Together, Apple, Facebook, Google, Microsoft, Twitter, and Yahoo must represent the lion’s share of systems and services which will come under the control of the UK’s Investigatory Powers Bill, if and when it becomes law later this year. That these six giants have taken to writing to UK Parliament again is an act of great significance, and what they write cannot be ignored.

Currently, this Bill is going through its committee stage, during which it needs to be amended, tweaked, dare I say reformed into something which is much less of a toolbox for the totalitarian. The six giants are not the only bodies to have made written submissions at this stage: nearly forty have been made so far, several among them raising equally serious matters which the committee must address.

The six giants sound a clear warning to the UK’s Parliament in their opening sentences:
“we have summarised below the concerns that were previously raised to the Joint Committee but which have not been addressed by the Government in the new Bill.”

Those concerns are over:

  • extraterritorial jurisdiction,
  • clarity on technical issues of encryption,
  • Technical Capability Notices and the need for their judicial authorisation,
  • extension of the judicial ‘double lock’ to all provisions in the Bill,
  • vagueness and safeguards for bulk collection,
  • transparency and legal process,
  • judicial process,
  • oversight,
  • network integrity.

If the committee is to address those, it has a lot of rewriting to do, and very quickly indeed if the UK Government is to get this Bill ready for the statute book this autumn.
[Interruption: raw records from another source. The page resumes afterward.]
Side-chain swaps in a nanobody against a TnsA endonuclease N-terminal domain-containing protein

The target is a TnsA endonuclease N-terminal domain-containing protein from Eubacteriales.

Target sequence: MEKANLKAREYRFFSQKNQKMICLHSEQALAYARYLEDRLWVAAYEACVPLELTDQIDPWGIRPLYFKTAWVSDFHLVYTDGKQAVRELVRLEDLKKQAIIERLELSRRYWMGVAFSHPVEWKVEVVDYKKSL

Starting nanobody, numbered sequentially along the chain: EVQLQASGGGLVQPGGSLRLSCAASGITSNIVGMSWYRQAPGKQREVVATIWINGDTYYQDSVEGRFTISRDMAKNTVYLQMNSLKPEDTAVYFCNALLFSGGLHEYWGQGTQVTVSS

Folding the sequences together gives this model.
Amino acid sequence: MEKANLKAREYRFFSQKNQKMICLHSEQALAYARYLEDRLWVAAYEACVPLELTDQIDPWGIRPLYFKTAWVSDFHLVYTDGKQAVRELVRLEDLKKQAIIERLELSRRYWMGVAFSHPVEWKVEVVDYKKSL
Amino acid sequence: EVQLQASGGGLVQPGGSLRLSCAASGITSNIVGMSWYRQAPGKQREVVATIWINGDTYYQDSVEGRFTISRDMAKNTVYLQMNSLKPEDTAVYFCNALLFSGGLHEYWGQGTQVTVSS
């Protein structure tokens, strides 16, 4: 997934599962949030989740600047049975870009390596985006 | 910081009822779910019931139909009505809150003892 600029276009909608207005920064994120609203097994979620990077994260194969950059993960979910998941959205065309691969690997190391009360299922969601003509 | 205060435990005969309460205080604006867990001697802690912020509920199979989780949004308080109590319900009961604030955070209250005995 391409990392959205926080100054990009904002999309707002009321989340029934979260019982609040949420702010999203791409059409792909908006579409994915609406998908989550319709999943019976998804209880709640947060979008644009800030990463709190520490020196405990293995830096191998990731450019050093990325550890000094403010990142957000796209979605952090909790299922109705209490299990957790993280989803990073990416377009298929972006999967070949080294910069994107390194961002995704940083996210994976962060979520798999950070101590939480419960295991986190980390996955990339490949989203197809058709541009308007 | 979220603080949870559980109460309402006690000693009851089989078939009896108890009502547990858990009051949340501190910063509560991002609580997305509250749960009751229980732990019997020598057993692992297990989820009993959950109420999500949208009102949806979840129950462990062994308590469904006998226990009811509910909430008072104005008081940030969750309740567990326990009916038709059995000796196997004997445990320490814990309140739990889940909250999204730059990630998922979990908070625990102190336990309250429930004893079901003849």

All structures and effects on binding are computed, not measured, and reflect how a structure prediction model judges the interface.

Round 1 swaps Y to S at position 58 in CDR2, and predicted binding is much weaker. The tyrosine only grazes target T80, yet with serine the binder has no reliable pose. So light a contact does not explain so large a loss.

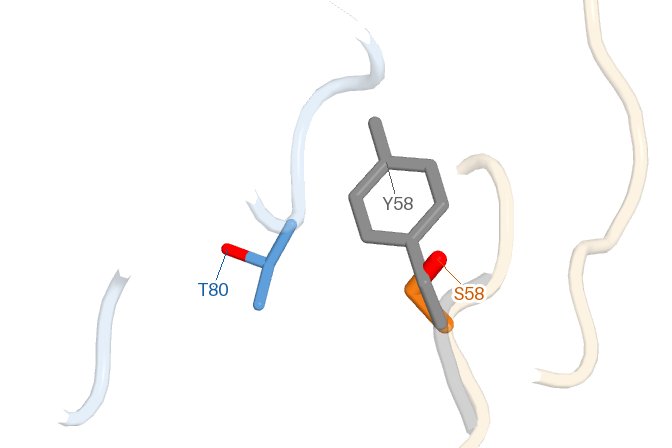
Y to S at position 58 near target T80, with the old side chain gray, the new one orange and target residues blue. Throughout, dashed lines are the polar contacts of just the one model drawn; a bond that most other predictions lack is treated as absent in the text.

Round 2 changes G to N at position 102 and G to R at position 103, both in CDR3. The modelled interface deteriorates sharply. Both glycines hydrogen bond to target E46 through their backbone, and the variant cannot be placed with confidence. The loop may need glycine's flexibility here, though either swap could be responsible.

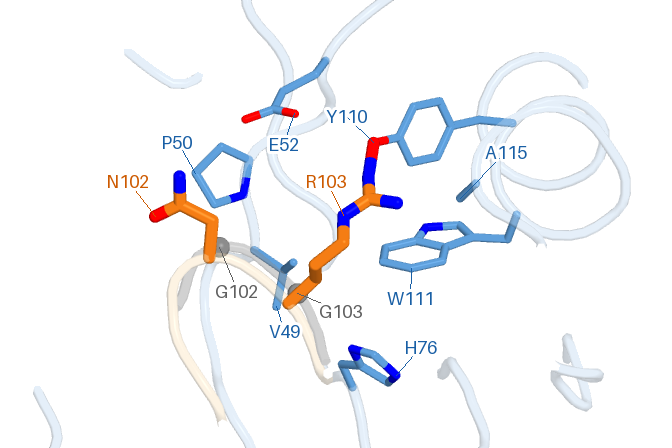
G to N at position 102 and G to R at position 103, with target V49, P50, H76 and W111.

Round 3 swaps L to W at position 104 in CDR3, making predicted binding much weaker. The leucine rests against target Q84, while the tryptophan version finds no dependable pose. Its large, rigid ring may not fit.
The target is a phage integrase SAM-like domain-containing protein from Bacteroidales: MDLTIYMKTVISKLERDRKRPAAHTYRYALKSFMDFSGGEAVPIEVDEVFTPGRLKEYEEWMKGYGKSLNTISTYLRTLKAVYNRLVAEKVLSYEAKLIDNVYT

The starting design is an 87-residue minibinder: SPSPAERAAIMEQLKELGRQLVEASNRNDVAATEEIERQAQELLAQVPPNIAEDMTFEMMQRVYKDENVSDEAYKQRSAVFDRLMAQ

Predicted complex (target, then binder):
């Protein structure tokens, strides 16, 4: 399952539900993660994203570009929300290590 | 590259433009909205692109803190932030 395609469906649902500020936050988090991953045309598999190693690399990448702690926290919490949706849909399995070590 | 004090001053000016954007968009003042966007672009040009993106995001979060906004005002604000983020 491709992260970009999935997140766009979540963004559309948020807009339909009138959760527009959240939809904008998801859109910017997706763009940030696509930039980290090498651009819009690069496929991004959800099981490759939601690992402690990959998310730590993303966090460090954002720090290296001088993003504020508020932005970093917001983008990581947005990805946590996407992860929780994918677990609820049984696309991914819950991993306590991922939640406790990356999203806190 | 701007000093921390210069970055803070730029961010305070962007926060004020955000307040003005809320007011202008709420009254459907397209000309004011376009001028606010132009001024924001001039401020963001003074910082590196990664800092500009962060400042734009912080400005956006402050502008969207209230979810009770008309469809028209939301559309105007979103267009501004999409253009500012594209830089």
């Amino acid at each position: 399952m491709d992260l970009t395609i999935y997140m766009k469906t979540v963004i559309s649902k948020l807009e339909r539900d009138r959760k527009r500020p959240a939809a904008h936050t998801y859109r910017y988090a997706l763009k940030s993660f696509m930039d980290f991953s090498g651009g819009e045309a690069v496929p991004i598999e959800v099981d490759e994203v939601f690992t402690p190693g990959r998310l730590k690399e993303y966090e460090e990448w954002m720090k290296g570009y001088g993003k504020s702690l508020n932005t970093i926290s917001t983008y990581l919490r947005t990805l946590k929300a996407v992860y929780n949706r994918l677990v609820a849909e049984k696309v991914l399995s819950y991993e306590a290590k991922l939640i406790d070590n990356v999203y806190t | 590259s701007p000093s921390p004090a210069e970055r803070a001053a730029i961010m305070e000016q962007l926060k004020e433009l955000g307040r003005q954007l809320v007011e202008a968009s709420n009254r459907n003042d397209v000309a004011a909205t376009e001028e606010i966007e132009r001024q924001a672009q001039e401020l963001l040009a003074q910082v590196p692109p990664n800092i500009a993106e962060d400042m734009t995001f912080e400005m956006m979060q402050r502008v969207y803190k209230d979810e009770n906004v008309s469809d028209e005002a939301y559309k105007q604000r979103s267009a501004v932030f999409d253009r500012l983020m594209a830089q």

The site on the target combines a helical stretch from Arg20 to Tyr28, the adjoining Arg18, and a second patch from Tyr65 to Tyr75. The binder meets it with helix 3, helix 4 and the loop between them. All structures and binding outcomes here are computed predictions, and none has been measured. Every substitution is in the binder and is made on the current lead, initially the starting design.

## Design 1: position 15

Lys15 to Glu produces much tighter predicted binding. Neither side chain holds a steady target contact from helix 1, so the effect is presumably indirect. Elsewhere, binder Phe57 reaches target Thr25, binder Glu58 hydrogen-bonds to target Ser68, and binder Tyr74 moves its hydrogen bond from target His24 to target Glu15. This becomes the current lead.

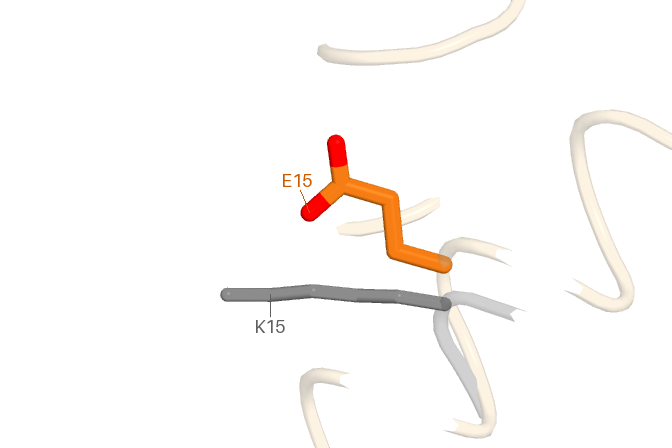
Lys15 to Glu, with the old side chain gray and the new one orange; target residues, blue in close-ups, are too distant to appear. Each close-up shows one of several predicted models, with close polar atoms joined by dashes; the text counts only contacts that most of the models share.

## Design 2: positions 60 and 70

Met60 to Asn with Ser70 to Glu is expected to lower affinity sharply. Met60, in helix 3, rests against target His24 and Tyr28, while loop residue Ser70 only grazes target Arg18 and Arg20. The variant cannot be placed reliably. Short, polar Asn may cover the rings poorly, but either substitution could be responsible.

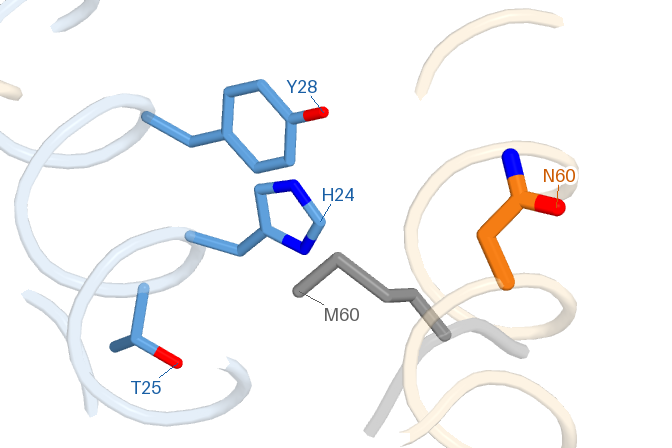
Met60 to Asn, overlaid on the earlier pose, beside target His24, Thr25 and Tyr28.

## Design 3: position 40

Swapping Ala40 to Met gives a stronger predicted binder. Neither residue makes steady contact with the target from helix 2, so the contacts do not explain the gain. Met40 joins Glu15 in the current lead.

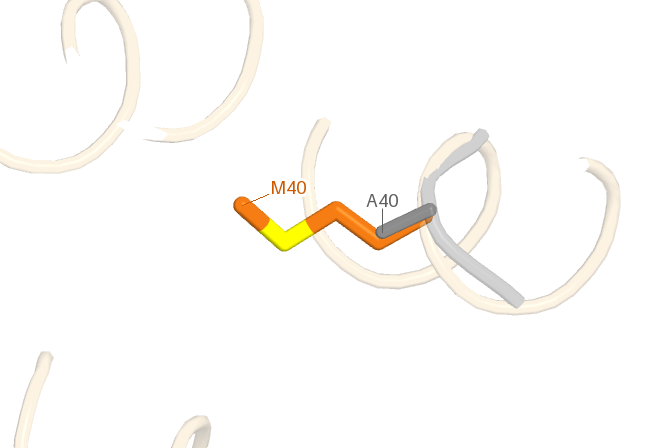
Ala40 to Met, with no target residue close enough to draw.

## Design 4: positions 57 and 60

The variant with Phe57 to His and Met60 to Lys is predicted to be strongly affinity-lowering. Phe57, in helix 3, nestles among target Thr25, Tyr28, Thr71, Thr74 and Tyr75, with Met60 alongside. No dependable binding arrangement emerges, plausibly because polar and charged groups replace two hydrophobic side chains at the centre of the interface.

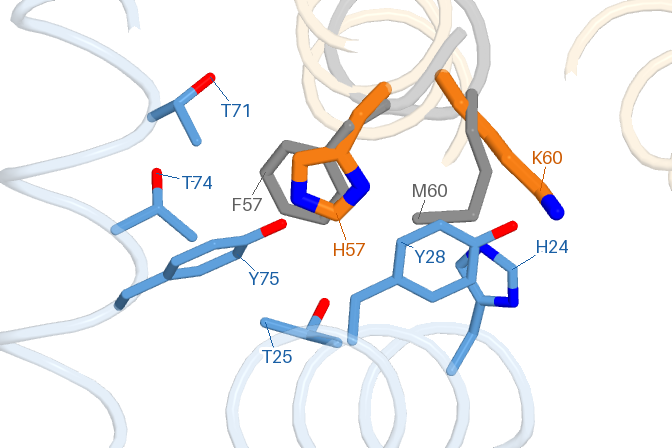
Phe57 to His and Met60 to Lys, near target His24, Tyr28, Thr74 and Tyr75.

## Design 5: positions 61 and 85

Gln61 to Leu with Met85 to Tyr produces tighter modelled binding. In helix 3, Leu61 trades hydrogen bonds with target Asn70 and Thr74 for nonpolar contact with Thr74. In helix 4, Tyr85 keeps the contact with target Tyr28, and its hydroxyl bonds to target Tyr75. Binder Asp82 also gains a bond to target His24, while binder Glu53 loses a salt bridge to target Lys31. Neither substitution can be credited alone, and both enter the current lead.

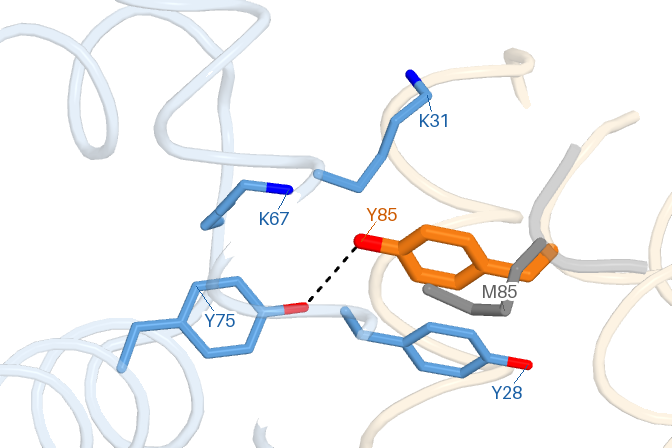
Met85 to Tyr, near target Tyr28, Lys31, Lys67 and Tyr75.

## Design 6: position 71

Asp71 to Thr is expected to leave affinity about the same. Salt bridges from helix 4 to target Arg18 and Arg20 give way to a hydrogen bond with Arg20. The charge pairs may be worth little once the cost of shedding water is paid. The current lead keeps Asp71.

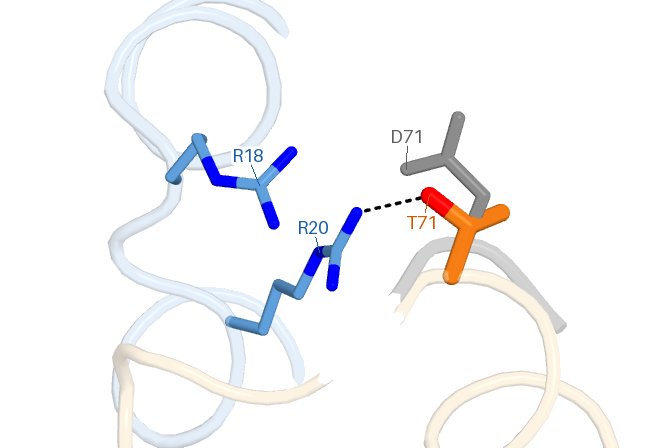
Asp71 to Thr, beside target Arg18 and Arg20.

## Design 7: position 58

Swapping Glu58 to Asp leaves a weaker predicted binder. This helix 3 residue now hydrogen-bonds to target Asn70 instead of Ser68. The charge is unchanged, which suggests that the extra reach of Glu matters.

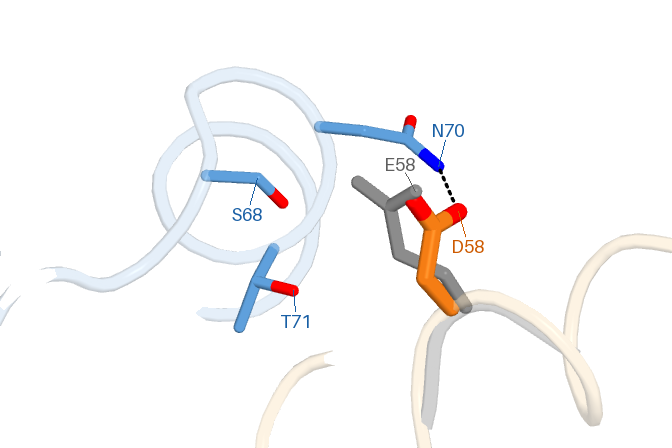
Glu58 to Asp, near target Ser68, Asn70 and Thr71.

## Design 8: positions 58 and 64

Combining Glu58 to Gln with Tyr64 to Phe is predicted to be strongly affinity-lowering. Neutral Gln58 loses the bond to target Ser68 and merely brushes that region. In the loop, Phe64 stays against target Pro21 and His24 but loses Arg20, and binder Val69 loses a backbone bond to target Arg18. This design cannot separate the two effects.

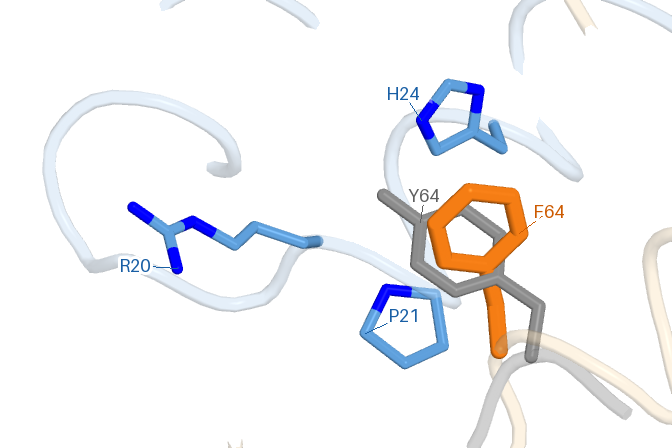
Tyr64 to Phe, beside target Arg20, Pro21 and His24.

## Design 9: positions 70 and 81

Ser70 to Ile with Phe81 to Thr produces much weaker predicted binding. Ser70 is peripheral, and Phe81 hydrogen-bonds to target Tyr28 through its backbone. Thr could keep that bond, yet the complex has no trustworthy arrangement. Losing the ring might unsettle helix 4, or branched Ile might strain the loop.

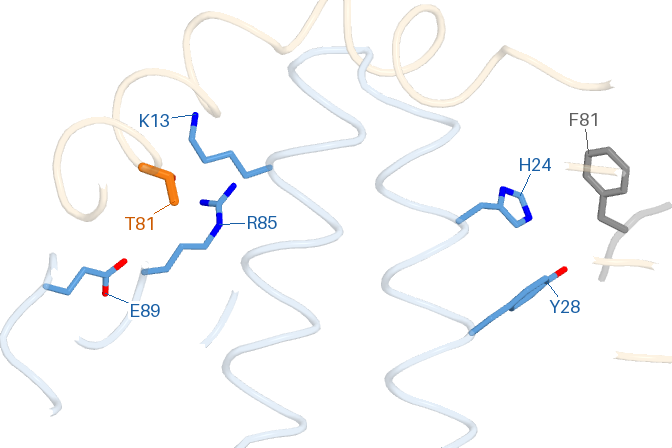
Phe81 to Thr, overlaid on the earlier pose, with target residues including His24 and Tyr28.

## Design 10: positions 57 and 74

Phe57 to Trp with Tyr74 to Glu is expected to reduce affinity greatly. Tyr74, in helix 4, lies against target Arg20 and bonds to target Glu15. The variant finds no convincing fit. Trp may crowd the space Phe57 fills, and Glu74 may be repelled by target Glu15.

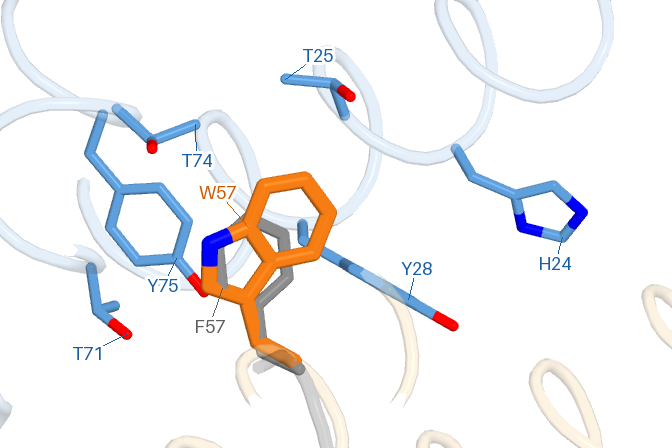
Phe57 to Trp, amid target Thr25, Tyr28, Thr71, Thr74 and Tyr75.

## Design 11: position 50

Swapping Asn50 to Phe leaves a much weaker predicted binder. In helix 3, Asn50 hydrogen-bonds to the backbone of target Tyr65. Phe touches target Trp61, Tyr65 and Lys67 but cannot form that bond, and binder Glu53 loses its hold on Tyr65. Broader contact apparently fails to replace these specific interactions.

It is perhaps now that the Home Secretary might be wondering whether it would have been better to respond to these concerns before introducing the Bill to Parliament. Or perhaps she has every intention of ignoring the six giants, in the hope that they will go away.

David successfully felled one Goliath. I doubt whether the UK Government’s rather worn-out slingshot is capable of maiming Yahoo, let alone knocking all six out.